Bracing and Activity Modification

Custom PCL braces with dynamic hinges counter posterior sag during strides. Low-impact cross-training like swimming preserves fitness sans stress. Gradual return-to-sport protocols test laxity via hop tests. Grade 2 injuries thrive here, avoiding knives in 80 percent of athletes. Monitoring prevents arthritis creep from imbalance.
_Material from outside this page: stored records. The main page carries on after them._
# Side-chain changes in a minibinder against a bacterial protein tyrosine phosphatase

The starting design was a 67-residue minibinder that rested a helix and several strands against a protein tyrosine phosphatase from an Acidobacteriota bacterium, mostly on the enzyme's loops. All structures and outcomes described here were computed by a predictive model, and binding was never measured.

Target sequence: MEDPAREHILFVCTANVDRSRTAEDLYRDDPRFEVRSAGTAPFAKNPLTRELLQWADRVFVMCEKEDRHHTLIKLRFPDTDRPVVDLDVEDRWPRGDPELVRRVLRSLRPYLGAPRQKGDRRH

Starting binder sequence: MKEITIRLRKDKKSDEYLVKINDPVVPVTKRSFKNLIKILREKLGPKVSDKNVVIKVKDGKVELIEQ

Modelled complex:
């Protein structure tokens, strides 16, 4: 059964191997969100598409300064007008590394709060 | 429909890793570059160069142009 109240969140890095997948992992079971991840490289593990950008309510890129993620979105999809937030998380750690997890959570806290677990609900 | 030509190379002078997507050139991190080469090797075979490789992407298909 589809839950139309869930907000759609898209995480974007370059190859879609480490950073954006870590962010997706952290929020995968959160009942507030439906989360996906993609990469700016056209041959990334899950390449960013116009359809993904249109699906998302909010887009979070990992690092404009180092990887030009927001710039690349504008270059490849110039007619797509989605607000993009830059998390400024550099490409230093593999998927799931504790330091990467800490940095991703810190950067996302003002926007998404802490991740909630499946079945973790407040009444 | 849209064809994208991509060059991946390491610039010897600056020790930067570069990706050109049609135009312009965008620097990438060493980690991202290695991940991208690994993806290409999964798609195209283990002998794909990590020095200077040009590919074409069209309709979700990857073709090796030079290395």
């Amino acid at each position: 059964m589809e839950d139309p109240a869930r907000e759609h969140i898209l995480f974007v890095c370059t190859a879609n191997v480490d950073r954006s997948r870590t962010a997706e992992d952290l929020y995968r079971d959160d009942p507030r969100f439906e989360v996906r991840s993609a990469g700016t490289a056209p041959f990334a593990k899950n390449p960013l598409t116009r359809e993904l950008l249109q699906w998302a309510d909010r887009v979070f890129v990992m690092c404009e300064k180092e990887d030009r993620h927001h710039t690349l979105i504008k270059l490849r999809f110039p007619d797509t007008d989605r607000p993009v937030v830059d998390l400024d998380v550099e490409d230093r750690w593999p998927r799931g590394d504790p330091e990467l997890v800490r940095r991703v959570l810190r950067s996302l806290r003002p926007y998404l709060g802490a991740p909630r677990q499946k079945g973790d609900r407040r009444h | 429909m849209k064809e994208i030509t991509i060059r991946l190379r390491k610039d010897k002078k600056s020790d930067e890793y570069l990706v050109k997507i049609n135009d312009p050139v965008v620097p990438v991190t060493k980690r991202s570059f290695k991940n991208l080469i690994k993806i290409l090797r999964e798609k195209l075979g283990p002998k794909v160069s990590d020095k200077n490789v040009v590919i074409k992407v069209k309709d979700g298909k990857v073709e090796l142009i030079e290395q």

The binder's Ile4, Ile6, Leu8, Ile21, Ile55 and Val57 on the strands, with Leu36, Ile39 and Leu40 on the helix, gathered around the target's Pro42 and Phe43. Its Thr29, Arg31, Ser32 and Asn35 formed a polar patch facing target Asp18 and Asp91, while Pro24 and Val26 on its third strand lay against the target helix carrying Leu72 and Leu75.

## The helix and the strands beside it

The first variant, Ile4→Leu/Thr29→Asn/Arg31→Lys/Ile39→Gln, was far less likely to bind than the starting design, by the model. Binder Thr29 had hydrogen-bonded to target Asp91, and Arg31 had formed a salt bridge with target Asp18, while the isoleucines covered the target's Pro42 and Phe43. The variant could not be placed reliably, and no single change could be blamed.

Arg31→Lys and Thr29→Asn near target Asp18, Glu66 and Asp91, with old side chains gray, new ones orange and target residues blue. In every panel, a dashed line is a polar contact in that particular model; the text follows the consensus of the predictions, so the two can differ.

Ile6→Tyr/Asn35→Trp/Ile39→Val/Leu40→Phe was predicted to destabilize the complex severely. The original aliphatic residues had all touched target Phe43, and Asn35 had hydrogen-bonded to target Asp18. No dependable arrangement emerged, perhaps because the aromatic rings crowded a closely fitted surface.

Surgical Reconstruction Options

Grade 3 full tears demand grafts from hamstring or patellar tendon, drilled through tunnels to mimic original path. Arthroscopic techniques minimize cuts, with rehab mirroring conservative paths but extended to months. Allograft choices speed recovery for older cases. Success rates hit 95 percent stability, ideal for elite demands.
PCL injuries arise from crashes, sports blows, falls, and twists, treated via rest, therapy, bracing, or surgery based on severity. Early intervention preserves motion and power effectively. Structured recovery ensures lasting knee resilience across activities.